Toute la première partie de sa vie, Diane Arbus la vit dans une cruelle réalité. Embarquée dans un quotidien de femme mariée dès l’âge de 18 ans, la frustration et parfois l’ennui semblent dominer. Au lendemain de la Seconde Guerre mondiale, le jeune couple ouvre un studio de photos de mode à New-York, passe ses vacances sur l’île de Martha’s Vineyard.
Le temps passe, l’adultère s’installe et les amis fuient. La fragilité psychologique de Diane apparaît déjà. Toujours à la recherche de l’expression de son talent, c’est le travail qu’elle effectue dans New-York avec la photographe documentaire Lisette Model qui va permettre à Diane Arbus d’affirmer, enfin, sa personnalité.
» Je veux capturer le mal, l’interdit…« .
Les rues de New-York s’ouvrent à elle, les nuits, les bas-fonds où elle plonge seule avec son appareil à la recherche des invisibles, de l’étrangeté, des Freaks. Elle pénètre sous le chapiteau du cirque Barnum, rencontre les prostitués travestis qui rentrent au petit matin, les descentes de police.
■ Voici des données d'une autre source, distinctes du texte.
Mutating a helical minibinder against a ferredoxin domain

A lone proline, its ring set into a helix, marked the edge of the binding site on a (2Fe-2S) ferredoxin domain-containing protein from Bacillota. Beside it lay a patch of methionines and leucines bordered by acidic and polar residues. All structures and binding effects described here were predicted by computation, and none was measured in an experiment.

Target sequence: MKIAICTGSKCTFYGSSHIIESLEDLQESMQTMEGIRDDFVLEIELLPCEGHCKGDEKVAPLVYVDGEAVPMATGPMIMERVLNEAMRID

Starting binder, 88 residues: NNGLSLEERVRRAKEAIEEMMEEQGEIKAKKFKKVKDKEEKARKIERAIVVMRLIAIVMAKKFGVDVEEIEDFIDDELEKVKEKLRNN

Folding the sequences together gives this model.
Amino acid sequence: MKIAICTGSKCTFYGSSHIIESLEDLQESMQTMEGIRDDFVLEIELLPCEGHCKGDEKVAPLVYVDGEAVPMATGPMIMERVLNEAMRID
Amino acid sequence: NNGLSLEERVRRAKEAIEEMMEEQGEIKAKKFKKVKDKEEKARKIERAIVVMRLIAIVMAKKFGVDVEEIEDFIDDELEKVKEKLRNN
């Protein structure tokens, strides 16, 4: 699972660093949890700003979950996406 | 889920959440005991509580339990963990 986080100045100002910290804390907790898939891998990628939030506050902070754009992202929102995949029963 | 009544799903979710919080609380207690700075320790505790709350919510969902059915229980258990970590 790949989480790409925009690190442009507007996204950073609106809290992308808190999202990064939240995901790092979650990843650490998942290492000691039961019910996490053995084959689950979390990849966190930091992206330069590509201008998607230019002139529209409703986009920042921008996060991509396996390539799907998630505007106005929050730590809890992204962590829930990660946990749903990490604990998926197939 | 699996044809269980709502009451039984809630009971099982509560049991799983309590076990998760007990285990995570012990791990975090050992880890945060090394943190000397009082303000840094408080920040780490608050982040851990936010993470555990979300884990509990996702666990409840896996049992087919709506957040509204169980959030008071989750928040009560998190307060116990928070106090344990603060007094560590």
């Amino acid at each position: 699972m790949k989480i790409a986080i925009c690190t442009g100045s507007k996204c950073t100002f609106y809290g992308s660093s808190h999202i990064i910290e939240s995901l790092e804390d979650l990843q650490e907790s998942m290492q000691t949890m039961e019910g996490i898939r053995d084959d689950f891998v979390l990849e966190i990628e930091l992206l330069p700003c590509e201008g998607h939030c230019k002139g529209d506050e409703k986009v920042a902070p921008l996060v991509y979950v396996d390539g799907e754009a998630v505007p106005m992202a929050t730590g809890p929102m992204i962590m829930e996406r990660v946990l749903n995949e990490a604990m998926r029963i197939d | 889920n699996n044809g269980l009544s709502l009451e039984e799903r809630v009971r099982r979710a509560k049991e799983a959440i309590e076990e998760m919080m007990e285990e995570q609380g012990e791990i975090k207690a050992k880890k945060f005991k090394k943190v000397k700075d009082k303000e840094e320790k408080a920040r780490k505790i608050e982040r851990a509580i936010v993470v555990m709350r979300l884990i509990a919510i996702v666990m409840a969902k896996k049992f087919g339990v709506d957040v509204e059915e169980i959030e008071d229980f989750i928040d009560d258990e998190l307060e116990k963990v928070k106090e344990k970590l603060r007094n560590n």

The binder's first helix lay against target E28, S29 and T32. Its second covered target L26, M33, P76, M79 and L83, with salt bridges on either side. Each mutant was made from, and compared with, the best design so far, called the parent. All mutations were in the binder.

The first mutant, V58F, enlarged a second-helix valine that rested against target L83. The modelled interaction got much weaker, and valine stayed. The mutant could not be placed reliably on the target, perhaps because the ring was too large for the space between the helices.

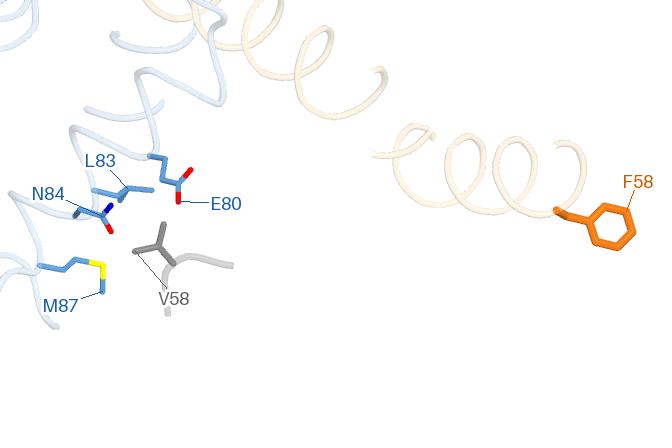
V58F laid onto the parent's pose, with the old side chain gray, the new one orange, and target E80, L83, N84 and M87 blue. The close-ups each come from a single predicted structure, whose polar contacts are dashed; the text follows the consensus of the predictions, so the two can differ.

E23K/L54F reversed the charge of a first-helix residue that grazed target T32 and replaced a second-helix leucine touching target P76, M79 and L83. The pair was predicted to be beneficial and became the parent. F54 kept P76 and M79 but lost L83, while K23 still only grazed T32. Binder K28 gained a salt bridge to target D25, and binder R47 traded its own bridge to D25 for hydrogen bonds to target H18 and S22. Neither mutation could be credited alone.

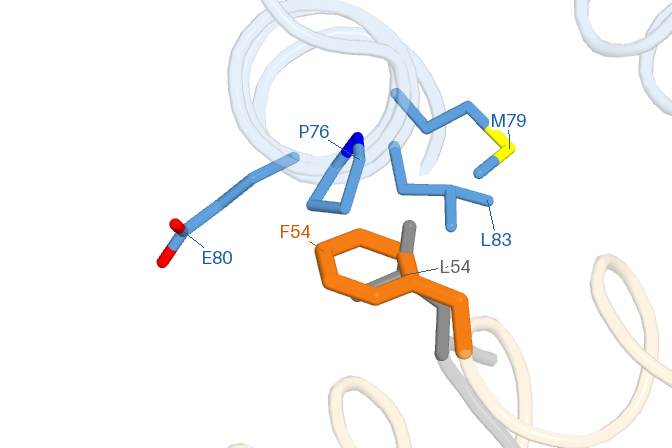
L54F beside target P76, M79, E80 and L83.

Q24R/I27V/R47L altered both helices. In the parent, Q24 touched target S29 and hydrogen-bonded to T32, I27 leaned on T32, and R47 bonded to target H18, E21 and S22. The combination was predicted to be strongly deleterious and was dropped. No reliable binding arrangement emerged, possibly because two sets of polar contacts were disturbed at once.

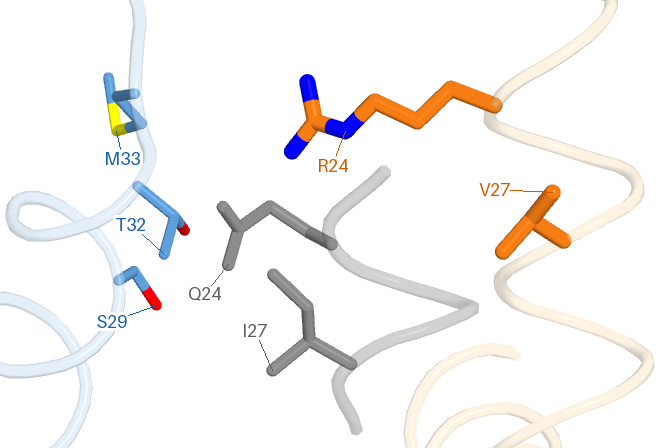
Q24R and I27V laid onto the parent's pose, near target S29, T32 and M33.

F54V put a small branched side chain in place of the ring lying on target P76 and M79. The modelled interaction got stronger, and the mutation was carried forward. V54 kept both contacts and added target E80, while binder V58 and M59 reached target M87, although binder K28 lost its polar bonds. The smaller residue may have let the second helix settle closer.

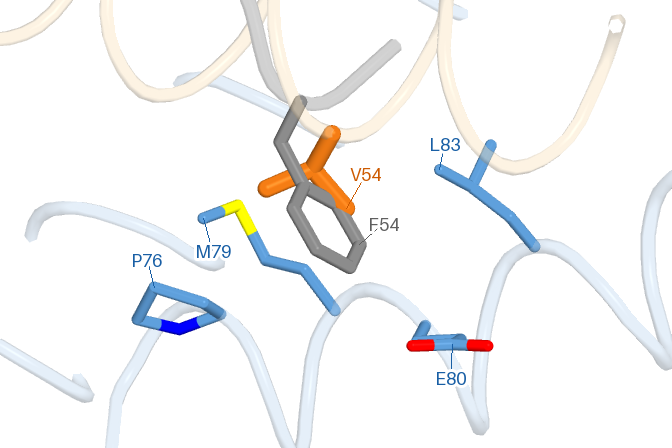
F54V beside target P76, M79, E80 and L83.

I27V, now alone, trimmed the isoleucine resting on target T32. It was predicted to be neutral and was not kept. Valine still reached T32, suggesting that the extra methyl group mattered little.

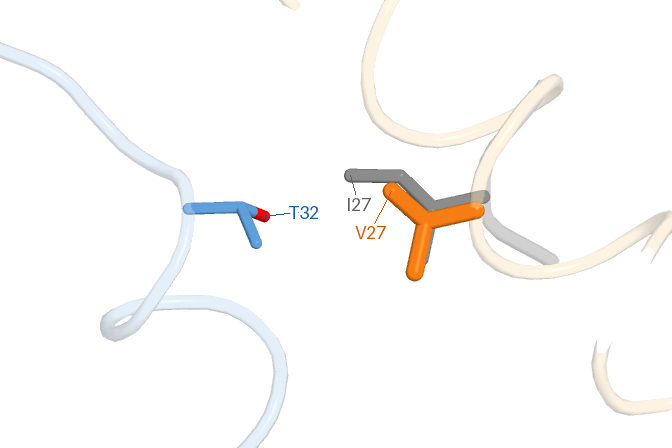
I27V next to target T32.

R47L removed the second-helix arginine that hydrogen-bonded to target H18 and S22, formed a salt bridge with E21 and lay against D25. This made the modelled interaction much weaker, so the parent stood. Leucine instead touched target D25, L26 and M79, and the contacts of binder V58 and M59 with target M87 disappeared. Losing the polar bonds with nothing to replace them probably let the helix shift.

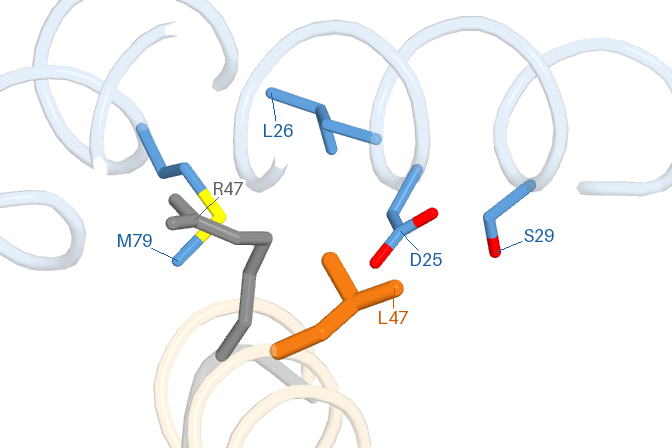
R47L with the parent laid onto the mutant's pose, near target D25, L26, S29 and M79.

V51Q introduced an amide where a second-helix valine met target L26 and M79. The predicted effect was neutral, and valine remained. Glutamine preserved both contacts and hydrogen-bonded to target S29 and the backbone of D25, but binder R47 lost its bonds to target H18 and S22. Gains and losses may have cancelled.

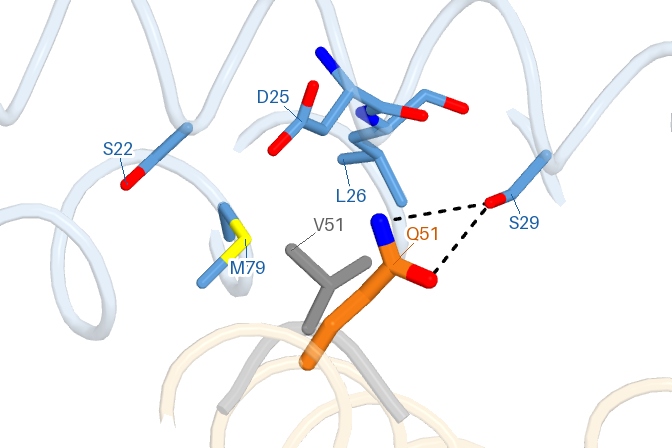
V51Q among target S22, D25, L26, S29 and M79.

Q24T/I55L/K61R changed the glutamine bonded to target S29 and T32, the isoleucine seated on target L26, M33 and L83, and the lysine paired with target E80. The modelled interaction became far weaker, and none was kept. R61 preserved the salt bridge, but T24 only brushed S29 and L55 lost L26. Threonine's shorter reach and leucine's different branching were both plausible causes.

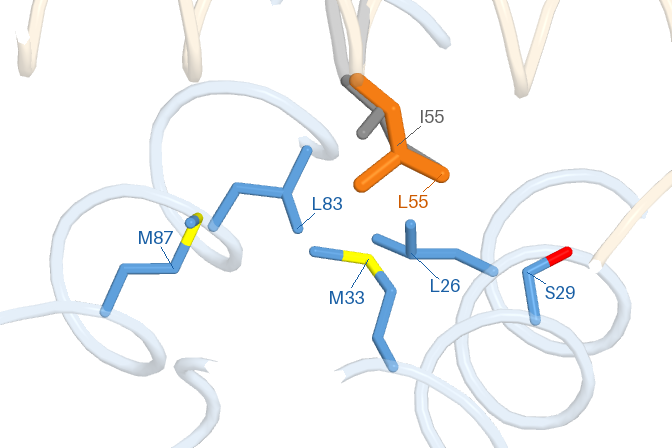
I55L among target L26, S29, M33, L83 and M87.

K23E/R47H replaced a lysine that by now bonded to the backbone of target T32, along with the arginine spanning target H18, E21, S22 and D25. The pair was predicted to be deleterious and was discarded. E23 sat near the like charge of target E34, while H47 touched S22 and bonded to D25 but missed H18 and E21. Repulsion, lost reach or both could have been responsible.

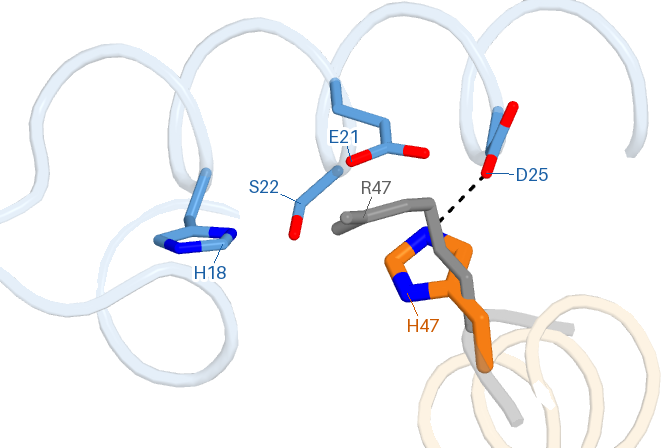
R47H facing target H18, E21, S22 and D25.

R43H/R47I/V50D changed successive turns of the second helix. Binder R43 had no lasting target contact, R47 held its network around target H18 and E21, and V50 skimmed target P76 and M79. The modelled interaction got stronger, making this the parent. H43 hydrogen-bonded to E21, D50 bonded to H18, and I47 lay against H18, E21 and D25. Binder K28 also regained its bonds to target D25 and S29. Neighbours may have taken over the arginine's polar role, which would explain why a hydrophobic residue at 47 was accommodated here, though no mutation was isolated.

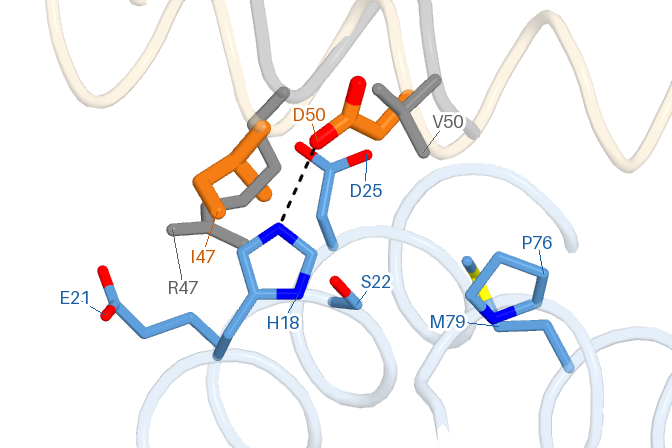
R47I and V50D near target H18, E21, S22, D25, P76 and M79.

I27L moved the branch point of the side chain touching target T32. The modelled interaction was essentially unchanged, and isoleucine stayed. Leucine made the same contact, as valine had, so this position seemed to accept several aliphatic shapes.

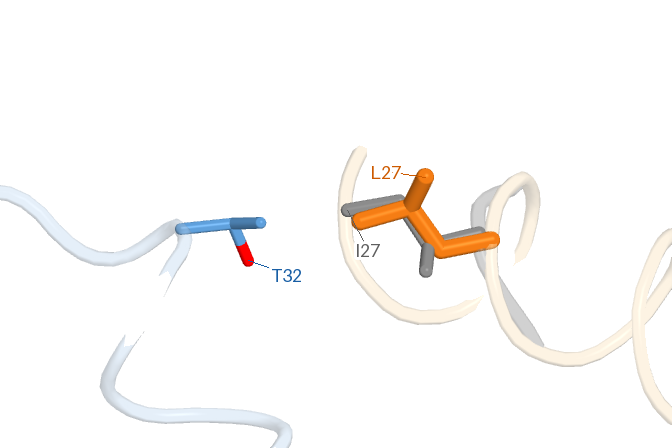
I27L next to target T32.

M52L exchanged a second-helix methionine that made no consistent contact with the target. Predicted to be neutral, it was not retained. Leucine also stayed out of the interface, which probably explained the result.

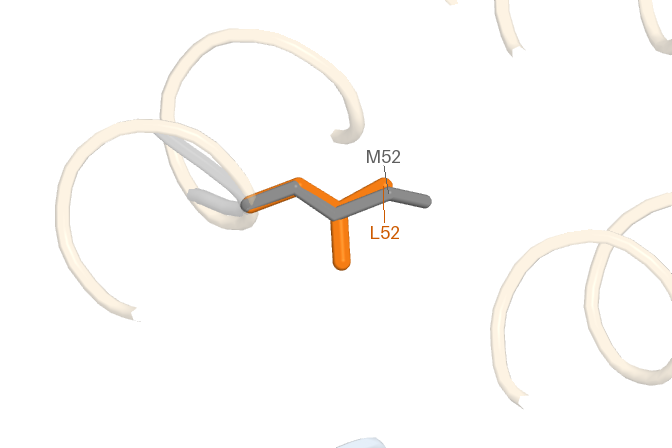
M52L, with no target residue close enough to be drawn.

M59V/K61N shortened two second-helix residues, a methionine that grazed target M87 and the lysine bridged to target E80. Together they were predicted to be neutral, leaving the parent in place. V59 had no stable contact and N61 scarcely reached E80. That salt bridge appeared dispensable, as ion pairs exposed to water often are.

En Californie, elle photographie une femme qui se considère comme la sœur de Jésus… Diane Arbus réussit à se faire ouvrir les portes des maisons et des institutions où vivent ceux que la société considère comme des monstres. Le succès semble au rendez-vous lorsque le Musée d’Art Moderne de New-York en 1967 lui offre l’exposition « New Documents« .
Mais rien n’est une ligne droite dans la vie de la photographe. Une maladie chronique ronge sa santé et l’oblige parfois à renoncer, des projets avortent et les critiques sont partagés mais enfin Diane se fait un nom dans le monde de l’art.
Pourtant, la dépression de l’artiste la ronge de plus en plus, aggravée par une vie personnelle qui s’effiloche, par l’argent qui manque toujours. Elle ressent la douleur de ceux qui sont réduits à l’invisibilité sociale : les sujets de ses photographies. Le 26 juillet 1971, Diane Arbus fait le choix de partir en laissant derrière elle une œuvre magistrale et tardivement reconnue.
Parcourir le travail que Diane Arbus a laissé, c’est regarder une autre Amérique bien loin de celle de la prospérité et de l’American Dream. C’est l’humanité de la photographe qui transparaît dans chacun des clichés qu’elle réalise au cours de sa carrière. Le regard qu’elle pose sur tous ces individus est empli d’une bienveillance que nul n’a alors. Aurélie Wilmet donne chair à celle qui ne doit pas être invisible.